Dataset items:
*** Begin section ***

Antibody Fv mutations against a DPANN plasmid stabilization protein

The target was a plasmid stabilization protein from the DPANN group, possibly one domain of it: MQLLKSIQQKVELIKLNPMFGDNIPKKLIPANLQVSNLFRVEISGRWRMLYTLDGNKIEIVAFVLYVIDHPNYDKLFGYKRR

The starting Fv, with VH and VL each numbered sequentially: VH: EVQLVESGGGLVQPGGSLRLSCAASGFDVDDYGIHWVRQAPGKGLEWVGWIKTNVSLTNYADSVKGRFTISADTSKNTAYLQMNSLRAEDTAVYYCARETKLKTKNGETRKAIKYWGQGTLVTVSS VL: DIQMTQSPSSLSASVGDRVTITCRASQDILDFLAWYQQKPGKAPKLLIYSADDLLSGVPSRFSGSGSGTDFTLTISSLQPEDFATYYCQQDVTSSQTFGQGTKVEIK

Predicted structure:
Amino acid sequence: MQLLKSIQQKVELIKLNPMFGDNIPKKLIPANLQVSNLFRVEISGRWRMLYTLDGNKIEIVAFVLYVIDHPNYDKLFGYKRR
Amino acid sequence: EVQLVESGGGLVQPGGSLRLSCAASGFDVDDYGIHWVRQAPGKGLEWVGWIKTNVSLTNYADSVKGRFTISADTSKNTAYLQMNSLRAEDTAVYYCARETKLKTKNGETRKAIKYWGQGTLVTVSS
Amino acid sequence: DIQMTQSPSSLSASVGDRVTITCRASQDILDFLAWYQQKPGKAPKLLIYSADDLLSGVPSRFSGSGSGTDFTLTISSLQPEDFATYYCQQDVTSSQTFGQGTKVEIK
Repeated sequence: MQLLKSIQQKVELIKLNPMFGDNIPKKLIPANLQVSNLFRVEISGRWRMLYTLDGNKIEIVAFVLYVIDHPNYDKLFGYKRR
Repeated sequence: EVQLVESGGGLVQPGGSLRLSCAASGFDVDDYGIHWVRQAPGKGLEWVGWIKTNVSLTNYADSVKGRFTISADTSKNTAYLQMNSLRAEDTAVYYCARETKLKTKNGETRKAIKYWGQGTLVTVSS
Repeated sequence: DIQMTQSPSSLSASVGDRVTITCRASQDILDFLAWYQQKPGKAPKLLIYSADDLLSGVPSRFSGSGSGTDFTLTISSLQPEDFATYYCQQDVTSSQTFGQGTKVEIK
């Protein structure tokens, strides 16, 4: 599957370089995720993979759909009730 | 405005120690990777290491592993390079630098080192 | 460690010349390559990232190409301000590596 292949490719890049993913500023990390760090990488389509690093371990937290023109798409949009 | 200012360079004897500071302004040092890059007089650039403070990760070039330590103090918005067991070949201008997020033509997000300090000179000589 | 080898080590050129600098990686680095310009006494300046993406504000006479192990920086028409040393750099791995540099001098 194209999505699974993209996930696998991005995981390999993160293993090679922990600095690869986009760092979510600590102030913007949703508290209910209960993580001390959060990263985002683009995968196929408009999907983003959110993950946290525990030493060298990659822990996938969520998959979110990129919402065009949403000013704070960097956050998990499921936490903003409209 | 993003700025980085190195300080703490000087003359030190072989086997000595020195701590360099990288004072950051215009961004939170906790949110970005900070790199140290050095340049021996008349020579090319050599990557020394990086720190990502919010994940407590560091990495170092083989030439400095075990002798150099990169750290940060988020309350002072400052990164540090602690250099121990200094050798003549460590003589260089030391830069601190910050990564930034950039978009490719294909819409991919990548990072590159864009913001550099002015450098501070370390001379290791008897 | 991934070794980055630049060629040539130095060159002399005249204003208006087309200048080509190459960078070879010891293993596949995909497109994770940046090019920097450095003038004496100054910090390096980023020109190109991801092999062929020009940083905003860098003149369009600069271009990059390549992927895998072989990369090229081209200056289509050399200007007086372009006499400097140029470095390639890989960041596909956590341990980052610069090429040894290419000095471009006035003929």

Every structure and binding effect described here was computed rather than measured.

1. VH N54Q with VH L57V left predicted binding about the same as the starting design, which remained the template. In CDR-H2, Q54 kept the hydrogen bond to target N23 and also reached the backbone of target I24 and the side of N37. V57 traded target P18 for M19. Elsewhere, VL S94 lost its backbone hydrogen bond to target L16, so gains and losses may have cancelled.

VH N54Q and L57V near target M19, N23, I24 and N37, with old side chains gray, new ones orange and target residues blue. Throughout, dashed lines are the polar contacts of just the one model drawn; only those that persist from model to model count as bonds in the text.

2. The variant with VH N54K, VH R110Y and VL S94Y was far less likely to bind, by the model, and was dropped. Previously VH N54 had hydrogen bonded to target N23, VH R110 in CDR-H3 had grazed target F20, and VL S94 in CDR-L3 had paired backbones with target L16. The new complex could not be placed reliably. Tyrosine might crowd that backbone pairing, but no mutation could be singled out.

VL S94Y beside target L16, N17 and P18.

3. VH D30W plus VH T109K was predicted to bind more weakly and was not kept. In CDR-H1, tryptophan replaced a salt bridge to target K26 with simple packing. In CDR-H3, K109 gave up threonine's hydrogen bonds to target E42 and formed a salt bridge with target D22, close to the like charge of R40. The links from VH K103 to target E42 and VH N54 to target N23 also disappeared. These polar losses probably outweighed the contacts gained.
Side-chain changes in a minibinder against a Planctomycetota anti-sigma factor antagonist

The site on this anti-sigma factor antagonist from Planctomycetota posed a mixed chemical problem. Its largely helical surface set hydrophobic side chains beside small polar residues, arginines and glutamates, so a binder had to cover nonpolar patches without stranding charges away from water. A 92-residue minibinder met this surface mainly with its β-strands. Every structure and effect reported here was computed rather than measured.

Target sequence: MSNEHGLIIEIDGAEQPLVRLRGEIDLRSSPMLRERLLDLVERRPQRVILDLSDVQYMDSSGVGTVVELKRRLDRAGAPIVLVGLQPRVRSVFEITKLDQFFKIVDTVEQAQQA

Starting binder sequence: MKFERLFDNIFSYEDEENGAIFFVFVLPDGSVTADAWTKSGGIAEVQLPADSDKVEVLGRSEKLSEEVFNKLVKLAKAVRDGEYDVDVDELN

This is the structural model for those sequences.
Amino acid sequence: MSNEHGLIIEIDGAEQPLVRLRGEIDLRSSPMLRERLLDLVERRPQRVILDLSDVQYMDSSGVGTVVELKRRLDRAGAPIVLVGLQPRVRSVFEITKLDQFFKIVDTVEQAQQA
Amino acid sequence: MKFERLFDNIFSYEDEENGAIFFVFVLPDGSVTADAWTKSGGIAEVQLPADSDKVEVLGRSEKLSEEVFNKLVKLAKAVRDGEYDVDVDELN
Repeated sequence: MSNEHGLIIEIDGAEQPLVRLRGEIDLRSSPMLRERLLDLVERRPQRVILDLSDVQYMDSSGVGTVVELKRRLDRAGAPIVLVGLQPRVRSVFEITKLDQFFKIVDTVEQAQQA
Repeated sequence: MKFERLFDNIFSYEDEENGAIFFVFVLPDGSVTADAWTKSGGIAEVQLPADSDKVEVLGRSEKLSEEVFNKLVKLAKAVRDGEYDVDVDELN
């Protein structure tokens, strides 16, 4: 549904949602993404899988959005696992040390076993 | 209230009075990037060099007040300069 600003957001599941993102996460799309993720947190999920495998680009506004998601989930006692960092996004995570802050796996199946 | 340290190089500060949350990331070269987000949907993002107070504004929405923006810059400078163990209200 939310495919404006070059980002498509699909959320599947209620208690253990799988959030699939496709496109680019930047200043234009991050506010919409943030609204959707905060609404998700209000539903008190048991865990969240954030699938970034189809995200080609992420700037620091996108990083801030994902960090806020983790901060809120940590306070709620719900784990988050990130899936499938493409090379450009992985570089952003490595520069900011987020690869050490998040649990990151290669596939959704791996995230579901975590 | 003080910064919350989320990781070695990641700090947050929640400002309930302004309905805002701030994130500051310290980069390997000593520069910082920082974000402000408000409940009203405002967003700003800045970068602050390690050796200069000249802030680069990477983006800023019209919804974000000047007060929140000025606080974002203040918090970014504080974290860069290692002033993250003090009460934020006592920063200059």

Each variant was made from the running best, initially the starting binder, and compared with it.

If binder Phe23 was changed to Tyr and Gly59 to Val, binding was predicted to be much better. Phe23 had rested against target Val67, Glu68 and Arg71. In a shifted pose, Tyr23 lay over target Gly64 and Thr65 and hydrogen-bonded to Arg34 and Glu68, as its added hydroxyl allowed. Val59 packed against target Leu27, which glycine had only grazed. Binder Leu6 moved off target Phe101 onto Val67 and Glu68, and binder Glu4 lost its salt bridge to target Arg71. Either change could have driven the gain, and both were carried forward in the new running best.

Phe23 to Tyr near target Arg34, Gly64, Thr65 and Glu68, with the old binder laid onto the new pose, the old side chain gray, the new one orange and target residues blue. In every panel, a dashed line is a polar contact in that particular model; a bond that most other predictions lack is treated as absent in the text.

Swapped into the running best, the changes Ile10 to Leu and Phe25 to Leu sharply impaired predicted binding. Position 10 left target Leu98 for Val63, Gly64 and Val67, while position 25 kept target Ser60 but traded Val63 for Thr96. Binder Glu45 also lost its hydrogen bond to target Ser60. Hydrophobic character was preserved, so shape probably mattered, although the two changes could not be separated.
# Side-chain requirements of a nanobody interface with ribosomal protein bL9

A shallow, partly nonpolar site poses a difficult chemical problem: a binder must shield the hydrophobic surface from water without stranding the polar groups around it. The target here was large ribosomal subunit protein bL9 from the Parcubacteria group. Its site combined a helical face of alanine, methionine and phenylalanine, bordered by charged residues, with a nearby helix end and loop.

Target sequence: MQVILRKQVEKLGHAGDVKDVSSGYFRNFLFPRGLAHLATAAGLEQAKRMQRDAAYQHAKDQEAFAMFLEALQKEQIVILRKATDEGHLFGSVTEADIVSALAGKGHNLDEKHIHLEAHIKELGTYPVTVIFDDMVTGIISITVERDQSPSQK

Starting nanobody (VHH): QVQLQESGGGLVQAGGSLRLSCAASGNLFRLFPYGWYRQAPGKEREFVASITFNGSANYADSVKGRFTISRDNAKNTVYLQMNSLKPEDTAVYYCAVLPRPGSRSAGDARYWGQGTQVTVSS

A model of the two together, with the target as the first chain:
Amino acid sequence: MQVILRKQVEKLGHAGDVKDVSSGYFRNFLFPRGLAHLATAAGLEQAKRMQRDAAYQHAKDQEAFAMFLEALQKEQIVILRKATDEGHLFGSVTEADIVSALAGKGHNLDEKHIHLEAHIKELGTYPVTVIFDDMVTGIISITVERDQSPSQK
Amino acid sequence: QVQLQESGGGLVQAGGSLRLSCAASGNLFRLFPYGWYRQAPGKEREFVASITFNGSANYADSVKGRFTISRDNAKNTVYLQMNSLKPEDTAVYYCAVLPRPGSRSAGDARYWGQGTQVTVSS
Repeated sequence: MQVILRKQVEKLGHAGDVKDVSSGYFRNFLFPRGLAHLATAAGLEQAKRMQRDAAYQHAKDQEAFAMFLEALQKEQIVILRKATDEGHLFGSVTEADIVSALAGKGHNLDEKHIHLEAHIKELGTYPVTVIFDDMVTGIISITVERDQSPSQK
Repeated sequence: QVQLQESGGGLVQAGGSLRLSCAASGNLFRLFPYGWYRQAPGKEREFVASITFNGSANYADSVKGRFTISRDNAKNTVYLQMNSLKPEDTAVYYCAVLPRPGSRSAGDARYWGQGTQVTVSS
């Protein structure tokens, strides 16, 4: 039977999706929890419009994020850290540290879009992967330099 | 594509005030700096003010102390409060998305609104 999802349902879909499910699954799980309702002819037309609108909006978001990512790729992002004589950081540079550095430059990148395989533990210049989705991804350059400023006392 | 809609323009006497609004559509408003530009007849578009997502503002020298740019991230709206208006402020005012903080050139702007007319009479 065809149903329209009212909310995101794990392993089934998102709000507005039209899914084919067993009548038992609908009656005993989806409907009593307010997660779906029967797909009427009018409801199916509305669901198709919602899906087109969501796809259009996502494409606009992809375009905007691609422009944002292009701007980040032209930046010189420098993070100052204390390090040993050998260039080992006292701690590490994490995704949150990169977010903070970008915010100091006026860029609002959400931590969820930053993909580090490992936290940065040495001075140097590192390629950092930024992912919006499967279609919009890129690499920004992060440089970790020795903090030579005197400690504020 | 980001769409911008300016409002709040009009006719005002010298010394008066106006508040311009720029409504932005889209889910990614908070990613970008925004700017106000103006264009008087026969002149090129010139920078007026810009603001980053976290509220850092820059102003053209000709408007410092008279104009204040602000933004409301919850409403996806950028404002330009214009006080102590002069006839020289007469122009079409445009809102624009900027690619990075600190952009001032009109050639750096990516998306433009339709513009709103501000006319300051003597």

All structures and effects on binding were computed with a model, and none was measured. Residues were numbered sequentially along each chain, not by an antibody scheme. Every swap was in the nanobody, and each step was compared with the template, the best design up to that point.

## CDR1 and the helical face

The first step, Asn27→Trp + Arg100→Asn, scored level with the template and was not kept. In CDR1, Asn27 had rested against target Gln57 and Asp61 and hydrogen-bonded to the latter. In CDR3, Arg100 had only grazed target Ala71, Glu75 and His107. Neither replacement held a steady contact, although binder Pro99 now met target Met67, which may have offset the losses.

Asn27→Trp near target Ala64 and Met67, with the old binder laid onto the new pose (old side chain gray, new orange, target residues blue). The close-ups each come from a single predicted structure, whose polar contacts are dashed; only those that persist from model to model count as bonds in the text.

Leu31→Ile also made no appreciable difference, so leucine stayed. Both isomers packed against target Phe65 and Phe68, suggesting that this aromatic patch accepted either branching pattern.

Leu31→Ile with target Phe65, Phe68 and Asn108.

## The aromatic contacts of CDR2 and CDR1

*** End section ***

Work item: Give nothing except how many lines of the records include "plasmid".

Written solution: 2